We performed supercontracted tensile tests on 8–10 frame-mounted silk samples (two samples each from four to five individuals) per species to calculate the parameters wet tension and percentage shrink. We submersed the fibers within a perspex water bath while the samples were held within the grips of the tensile testing machine without tension applied. We ascertained how much stress was generated by the restrained silks, then the fibers were relaxed while wet and the percentage shrink calculated as the proportional difference between the pre-shrunk (l0) and post-shrunk (l1) fiber lengths [29,51]. Since immersion in water is expected to interrupt protein alignment in the amorphous region [11,54], these parameters can be presumed to indicate approximately the amount of amorphous chain alignment in the native silks [51]. We then dried the fibers in air at maximum relaxation, upon which they were subjected to the same tensile testing procedures described for native silks.

We compared the ultimate strength, extensibility, toughness and stiffness in the native and supercontracted states, and the wet tension and percentage shrink in the supercontracted state, between species using Multivariate analysis of variance MANOVA. All statistical analyses were performed after checking the variances for heterogeneity using Levene’s tests.

4. Conclusions

We determined herein dragline silk spidroin expression and structural (i.e., β-sheet and 3,10helix alanine conformations and crystallinity) variations between and within three spider species using HPLC and ssNMR respectively. Our HPLC analysis of amino acid composition and ssNMR analysis of protein secondary structures found conflicting results for A. keyserlingi dragline silks collected in May. We tentatively considered this as evidence that silk spinning processes decouple protein secondary structures from spidroin expression. It is nevertheless possible that spidroins other than MaSp1 and MaSp2 also appeared in the dragline silks.

The relatively high proline compositions in A. keyserlingi silks from spiders collected in November indicated that it was likely that MaSp2 was predominantly expressed, while the compositions of their silks from those collected in May indicated that it was likely that MaSp1 was predominantly expressed.

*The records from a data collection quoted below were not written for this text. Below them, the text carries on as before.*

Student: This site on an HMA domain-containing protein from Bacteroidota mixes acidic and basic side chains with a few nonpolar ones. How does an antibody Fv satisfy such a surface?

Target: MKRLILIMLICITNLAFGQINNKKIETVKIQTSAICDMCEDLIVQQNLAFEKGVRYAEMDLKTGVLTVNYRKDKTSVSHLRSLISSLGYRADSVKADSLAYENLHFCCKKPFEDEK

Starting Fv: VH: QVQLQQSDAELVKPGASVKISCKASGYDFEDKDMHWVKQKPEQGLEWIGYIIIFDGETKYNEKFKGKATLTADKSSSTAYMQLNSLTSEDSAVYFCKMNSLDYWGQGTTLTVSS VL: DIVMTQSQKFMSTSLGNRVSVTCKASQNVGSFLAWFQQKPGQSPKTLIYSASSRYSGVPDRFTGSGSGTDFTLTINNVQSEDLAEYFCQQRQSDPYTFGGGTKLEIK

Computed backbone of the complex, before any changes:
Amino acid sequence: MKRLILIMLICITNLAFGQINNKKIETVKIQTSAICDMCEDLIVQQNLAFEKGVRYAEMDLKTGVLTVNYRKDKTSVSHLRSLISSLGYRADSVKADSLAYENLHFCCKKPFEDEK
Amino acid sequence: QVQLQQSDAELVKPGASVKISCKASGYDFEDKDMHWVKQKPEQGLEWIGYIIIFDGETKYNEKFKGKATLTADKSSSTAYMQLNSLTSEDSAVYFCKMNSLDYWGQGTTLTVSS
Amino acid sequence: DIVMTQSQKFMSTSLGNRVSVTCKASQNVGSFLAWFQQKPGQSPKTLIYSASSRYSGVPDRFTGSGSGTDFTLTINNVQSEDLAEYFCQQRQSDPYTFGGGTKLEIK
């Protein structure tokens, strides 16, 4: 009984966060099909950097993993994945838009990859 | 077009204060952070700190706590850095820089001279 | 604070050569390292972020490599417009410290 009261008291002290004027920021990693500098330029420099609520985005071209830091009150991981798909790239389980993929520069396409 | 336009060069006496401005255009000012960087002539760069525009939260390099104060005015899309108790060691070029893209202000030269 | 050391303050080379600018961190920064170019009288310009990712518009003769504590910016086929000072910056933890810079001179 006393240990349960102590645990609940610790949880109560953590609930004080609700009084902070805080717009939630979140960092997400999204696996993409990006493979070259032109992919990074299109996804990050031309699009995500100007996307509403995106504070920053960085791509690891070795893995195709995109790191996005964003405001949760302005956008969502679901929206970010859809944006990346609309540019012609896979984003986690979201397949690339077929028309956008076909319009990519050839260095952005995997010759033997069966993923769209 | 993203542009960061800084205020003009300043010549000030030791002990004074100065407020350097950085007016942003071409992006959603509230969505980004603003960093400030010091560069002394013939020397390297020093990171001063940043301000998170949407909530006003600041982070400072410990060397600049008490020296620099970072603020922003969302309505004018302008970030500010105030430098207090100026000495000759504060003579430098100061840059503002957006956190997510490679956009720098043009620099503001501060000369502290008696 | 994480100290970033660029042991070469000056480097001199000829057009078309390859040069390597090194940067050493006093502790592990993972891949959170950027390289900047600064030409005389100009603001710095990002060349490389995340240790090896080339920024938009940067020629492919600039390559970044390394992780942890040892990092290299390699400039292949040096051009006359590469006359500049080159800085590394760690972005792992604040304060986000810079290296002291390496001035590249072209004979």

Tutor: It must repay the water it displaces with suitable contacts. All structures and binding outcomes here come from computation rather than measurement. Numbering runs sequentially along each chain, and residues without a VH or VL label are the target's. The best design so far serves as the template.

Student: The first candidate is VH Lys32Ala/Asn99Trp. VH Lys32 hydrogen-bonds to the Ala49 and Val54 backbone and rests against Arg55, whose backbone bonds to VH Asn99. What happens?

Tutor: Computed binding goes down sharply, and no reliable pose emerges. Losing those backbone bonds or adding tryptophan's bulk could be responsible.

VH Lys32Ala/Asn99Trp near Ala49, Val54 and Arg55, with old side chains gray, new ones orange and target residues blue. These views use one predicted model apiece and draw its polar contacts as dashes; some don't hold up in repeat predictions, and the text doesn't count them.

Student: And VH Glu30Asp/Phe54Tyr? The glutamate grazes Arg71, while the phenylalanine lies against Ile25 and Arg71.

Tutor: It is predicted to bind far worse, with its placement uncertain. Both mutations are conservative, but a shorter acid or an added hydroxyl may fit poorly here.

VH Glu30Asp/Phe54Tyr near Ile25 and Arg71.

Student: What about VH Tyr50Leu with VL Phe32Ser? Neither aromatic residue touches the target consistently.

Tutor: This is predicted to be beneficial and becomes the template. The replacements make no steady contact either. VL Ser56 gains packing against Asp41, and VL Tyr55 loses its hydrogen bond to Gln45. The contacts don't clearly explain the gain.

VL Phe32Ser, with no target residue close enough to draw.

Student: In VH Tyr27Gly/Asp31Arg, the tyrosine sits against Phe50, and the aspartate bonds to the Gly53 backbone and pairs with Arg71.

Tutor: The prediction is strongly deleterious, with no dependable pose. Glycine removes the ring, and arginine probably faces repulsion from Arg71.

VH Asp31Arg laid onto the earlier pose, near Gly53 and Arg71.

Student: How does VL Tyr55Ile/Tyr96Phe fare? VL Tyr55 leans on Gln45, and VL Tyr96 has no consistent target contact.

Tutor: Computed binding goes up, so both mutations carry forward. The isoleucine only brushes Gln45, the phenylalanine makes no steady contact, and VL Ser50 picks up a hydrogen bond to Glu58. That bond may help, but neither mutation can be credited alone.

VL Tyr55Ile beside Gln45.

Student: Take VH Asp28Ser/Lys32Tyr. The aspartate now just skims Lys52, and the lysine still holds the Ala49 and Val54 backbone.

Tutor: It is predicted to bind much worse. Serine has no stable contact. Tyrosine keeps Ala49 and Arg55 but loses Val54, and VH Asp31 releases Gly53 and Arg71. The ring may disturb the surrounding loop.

In May, glycine and alanine within A. keyserlingi dragline silk were distributed more toward 3,10helices/random coil than β-sheets, which contrasted with the conformations within the MaSp1 predominant dragline silks of N. plumipes and L. hasselti. In the latter species’ silks, glycine and alanine were distributed more toward β-sheets. The greater proportion of β-sheet formations within N. plumipes silk is explainable by their high glycine and alanine compositions, with the majority of the alanine forming (A)n sequences and most of the glycine forming (GA)n sequences that conformed into β-sheets.

Our tensile tests and HPLC analyses suggested that spidroin expression had little influence on silk mechanical properties. ssNMR, on the other hand, showed that L. hasselti and N. plumipes dragline silks had greater alanine β-sheet conformations and crystallinity than did that of A. keyserlingi. The greater helical conformations in A. keyserlingi dragline silks explained its extensibility. Our finding that alanine compositions did not differ between species while β-sheet conformations differed significantly suggested that “on-the-fly” repositioning of alanine during spinning may be a mechanism for inducing protein secondary structural variations, but this needs verification.

We showed here that while amino acid compositions varied over time in different spiders, decoupling of protein secondary structures from spidroin expression could ensure that functionally effective dragline silks are consistently produced. Our findings improve our understanding of the biological processes that induce dragline silk to vary in chemical, structural and mechanical properties across environments. Such understanding is important if spider dragline silk is to be successfully synthesized commercially.